Dataset records
+-------+

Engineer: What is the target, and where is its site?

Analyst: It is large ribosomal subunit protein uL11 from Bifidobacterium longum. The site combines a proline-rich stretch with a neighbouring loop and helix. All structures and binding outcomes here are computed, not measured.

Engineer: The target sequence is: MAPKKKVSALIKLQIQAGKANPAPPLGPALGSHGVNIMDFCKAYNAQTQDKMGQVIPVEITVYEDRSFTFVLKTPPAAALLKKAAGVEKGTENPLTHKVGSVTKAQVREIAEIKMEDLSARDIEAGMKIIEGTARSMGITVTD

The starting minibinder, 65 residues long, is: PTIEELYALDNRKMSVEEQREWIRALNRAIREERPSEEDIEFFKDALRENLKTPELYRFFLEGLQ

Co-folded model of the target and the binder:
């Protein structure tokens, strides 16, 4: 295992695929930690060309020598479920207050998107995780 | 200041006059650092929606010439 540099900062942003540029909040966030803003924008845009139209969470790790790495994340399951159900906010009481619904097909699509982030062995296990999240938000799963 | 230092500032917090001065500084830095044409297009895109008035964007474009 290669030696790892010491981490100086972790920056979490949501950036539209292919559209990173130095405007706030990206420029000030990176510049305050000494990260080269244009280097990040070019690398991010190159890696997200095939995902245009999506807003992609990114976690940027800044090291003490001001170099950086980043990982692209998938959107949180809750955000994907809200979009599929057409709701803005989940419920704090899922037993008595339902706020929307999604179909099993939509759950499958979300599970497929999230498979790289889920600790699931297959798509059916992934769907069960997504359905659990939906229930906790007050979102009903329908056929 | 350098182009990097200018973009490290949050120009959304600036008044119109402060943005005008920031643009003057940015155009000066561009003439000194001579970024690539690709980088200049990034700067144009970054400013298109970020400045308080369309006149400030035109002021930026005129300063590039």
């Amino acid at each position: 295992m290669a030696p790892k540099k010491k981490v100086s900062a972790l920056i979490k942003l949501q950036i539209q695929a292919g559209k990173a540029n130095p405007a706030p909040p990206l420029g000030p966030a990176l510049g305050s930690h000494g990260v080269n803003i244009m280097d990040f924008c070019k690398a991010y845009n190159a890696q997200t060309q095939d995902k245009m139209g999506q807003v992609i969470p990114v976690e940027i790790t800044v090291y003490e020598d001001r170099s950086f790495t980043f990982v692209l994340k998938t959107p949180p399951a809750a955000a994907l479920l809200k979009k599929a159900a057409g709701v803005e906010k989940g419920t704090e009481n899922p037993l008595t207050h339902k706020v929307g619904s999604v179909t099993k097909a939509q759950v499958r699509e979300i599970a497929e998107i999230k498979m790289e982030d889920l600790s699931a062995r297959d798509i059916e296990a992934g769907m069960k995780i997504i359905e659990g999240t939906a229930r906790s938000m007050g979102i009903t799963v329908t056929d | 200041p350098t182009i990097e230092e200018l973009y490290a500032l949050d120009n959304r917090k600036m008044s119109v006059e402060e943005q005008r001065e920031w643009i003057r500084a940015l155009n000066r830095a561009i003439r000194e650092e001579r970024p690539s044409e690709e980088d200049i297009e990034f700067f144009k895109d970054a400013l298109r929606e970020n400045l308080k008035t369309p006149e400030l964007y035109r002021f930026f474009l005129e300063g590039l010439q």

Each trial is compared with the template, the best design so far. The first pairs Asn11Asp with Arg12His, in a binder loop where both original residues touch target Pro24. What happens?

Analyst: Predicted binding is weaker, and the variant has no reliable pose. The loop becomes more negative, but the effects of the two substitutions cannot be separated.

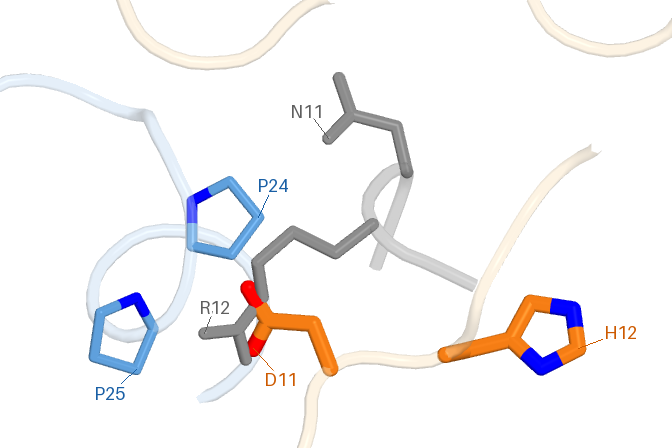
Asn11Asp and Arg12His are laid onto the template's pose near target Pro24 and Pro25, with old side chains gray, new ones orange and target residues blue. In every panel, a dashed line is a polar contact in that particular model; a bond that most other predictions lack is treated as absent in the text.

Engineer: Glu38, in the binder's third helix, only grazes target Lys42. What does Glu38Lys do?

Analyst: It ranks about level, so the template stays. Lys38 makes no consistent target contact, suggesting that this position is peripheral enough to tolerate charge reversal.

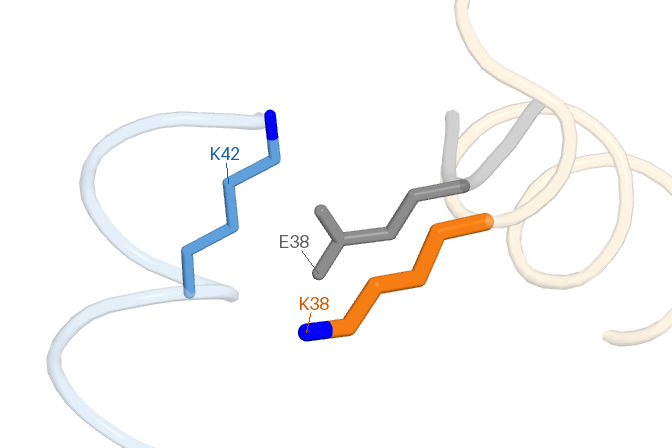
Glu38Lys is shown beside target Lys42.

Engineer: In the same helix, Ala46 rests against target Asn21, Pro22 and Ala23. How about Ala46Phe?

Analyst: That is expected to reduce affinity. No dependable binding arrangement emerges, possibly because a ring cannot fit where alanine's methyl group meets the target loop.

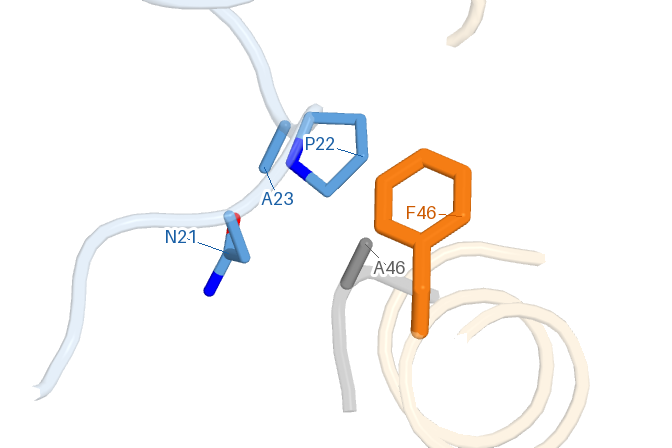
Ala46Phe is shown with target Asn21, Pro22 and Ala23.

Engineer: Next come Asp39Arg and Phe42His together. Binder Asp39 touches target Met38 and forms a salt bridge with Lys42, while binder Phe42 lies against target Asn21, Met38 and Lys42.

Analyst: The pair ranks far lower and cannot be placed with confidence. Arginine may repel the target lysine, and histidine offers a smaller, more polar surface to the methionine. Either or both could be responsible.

+-------+

Each line from the one containing "Engineer: Next come" to the end of the entries above should be copied exactly, and no other line.

TASK RESPONSE
Engineer: Next come Asp39Arg and Phe42His together. Binder Asp39 touches target Met38 and forms a salt bridge with Lys42, while binder Phe42 lies against target Asn21, Met38 and Lys42.

Analyst: The pair ranks far lower and cannot be placed with confidence. Arginine may repel the target lysine, and histidine offers a smaller, more polar surface to the methionine. Either or both could be responsible.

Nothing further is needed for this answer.